Microsoft stated on its official Windows blog that Windows ML brings the following benefits to developers:
- Low latency, real-time results. Windows can perform AI evaluation tasks using the local processing capabilities of the PC, enabling real-time analysis of large local data such as images and video. Results can be delivered quickly and efficiently for use in performance intensive workloads like game engines, or background tasks such as indexing for search.
- Reduced operational costs. Together with Microsoft’s Cloud AI platform, developers can build affordable, end-to-end AI solutions that combine training models in Azure with deployment to Windows devices for evaluation. Significant savings can be realized by reducing or eliminating costs associated with bandwidth due to ingestion of large data sets, such as camera footage or sensor telemetry. Complex workloads can be processed in real-time on the edge, with minimal sample data sent to the cloud for improved training on observations.
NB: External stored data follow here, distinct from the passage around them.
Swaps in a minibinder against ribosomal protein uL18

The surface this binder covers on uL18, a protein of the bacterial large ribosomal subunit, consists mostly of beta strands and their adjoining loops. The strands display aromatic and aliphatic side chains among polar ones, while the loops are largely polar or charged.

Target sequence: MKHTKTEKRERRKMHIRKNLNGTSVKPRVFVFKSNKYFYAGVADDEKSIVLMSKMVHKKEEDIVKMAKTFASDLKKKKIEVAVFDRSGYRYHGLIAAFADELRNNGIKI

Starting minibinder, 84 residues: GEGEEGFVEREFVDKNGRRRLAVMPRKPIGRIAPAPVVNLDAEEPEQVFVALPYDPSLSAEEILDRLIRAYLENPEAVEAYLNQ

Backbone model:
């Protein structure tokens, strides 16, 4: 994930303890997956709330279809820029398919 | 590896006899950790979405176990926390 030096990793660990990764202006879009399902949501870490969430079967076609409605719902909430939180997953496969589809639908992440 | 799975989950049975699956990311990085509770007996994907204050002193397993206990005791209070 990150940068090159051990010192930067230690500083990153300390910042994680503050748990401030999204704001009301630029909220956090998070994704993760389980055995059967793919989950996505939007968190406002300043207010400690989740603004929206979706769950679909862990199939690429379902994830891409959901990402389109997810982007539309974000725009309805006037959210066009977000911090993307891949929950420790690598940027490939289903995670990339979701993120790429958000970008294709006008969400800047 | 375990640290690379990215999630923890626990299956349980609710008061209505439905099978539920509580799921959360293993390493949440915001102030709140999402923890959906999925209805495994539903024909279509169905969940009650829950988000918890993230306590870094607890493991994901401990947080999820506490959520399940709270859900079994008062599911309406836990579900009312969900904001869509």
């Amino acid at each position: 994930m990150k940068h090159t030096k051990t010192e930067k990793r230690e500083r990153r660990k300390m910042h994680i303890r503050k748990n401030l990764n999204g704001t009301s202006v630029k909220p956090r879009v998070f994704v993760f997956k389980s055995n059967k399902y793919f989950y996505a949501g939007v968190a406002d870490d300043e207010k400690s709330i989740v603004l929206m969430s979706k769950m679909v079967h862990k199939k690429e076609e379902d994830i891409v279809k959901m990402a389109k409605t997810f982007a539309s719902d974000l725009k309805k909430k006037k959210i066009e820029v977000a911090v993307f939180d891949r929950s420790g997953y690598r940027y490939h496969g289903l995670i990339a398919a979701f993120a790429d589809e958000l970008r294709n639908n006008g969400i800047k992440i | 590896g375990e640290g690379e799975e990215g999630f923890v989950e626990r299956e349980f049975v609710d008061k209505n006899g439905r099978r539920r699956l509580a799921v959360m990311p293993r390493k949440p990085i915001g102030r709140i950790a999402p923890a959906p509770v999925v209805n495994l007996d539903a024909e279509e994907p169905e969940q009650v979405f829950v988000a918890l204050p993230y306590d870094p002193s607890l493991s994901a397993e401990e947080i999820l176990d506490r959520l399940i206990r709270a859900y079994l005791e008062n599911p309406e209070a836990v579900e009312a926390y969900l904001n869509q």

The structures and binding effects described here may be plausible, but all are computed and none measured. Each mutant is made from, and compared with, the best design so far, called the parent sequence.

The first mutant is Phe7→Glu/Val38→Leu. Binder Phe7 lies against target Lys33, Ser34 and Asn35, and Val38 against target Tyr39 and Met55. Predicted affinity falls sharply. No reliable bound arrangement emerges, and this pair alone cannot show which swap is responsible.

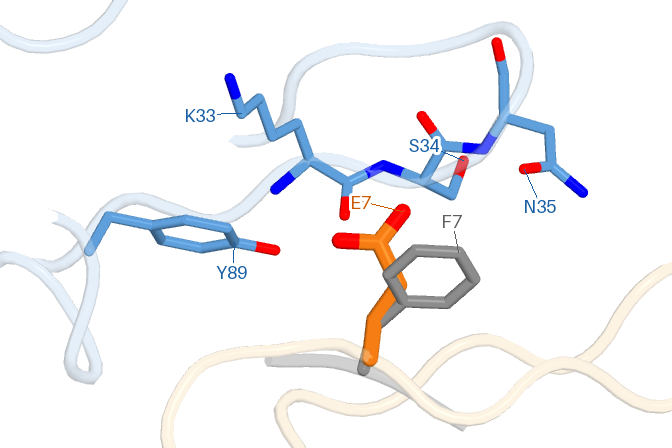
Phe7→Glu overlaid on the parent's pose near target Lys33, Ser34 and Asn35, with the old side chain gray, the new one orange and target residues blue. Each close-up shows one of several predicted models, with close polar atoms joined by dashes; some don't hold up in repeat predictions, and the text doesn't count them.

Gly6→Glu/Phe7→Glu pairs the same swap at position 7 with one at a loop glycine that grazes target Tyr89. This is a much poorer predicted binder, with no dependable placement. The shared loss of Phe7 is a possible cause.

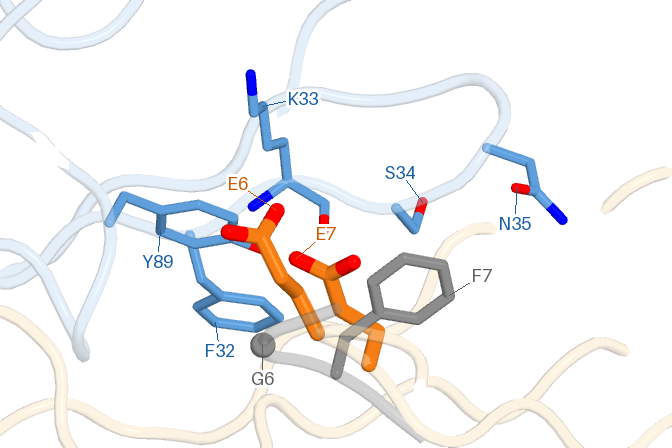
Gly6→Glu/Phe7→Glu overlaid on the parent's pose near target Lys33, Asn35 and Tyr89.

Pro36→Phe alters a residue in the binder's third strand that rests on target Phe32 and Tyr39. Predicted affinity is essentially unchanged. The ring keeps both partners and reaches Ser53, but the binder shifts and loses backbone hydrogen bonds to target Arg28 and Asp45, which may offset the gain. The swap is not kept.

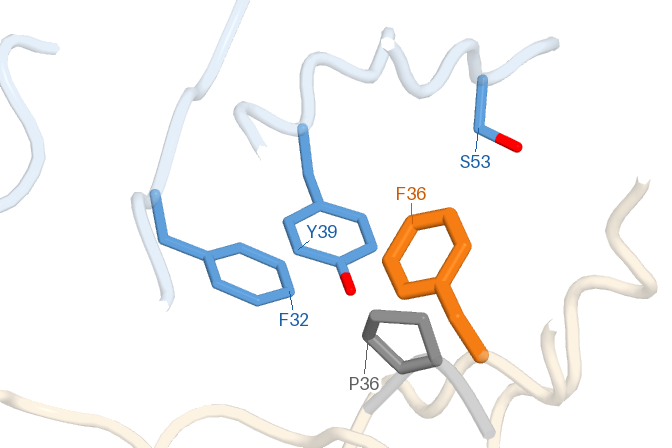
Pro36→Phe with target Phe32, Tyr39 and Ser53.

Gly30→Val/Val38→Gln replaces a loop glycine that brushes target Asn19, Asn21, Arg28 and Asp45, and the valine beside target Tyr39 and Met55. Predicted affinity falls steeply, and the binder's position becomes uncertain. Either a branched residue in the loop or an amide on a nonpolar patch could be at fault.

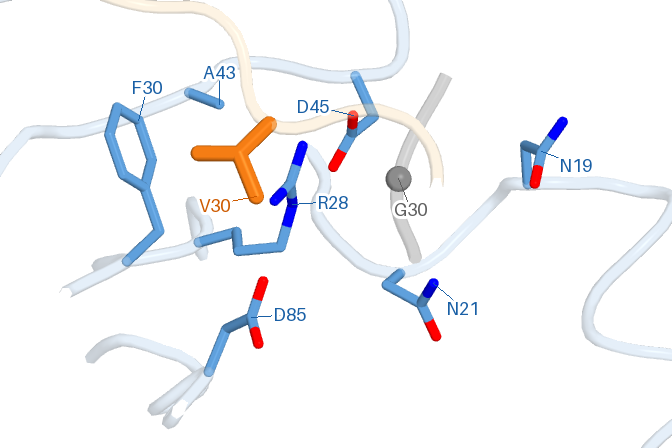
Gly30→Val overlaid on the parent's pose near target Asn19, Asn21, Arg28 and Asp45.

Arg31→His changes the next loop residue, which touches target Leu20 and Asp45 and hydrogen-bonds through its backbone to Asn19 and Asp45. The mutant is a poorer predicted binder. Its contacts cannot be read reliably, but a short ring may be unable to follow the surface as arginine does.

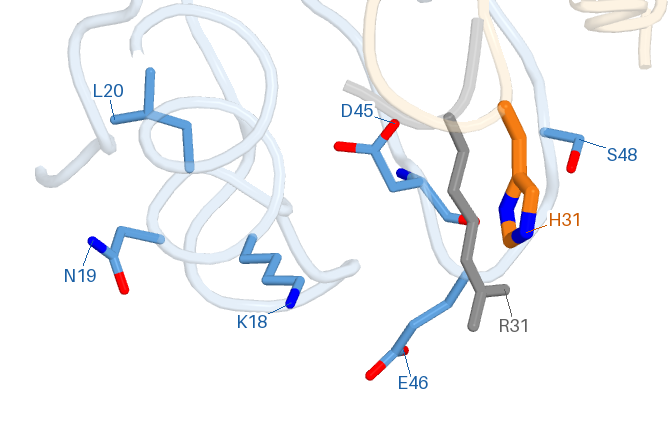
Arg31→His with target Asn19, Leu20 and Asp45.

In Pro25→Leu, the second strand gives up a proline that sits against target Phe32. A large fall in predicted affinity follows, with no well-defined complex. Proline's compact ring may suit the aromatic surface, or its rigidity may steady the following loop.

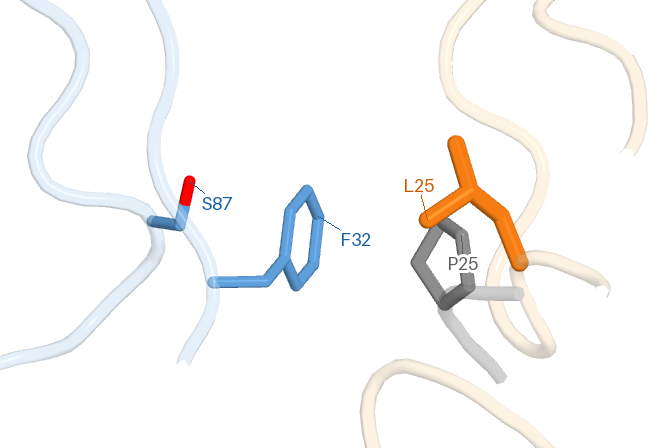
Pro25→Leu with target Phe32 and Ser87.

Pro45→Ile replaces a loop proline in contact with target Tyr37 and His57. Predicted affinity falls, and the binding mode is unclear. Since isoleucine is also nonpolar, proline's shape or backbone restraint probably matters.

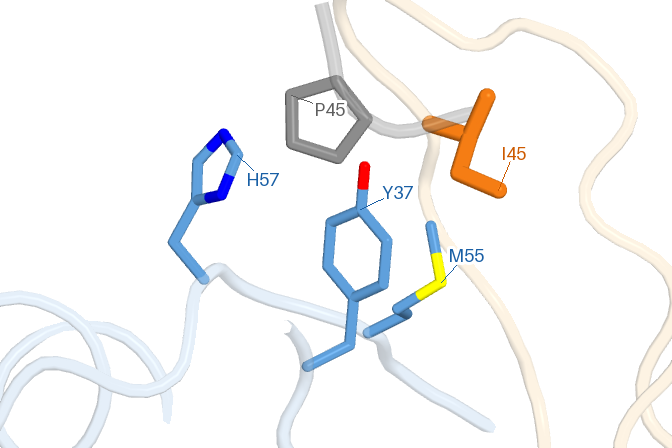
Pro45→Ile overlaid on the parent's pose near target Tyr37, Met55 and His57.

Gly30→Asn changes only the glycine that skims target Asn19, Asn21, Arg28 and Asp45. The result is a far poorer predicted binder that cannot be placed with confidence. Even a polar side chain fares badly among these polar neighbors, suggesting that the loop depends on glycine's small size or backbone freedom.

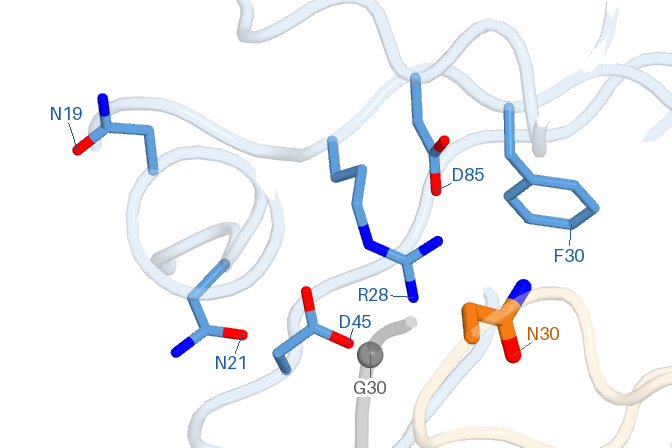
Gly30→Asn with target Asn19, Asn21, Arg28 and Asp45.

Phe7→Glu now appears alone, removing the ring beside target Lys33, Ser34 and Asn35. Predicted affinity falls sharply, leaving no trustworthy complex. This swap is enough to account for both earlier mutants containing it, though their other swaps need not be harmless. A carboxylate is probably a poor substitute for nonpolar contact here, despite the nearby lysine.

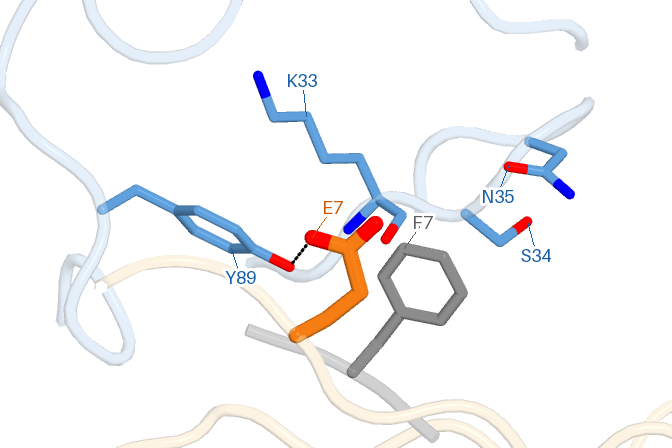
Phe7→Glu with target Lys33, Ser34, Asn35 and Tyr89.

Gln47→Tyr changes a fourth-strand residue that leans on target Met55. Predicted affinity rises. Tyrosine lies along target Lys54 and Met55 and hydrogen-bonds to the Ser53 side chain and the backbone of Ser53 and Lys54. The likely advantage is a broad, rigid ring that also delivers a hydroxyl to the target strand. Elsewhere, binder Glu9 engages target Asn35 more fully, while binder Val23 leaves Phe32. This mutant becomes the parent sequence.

- Flexibility. Developers can choose to perform AI tasks on device or in the cloud based on what their customers & scenarios need. AI processing can happen on the device if it becomes disconnected, or in scenarios where data cannot be sent to the cloud due to cost, size, policy or customer preference.
It is reported that the core of Windows ML is Onnx, an industry-standard format supported by Microsoft, Facebook, and Amazon that allows developers to convert Caffe2, PyTorch, CNTK, and other models to Onnx format for on-demand use. Microsoft will also allow developers to use the Azure Custom Vision Service to build an image recognition model and export it for use with Windows ML.
In addition, starting from the next preview release of Visual Studio 15.7, developers can add ONNX files to their UWP application and Visual Studio will generate a model interface for the project. For developers using previous versions of Visual Studio, the MLGen tool can be used to generate the interactive interface and then manually add it to the project.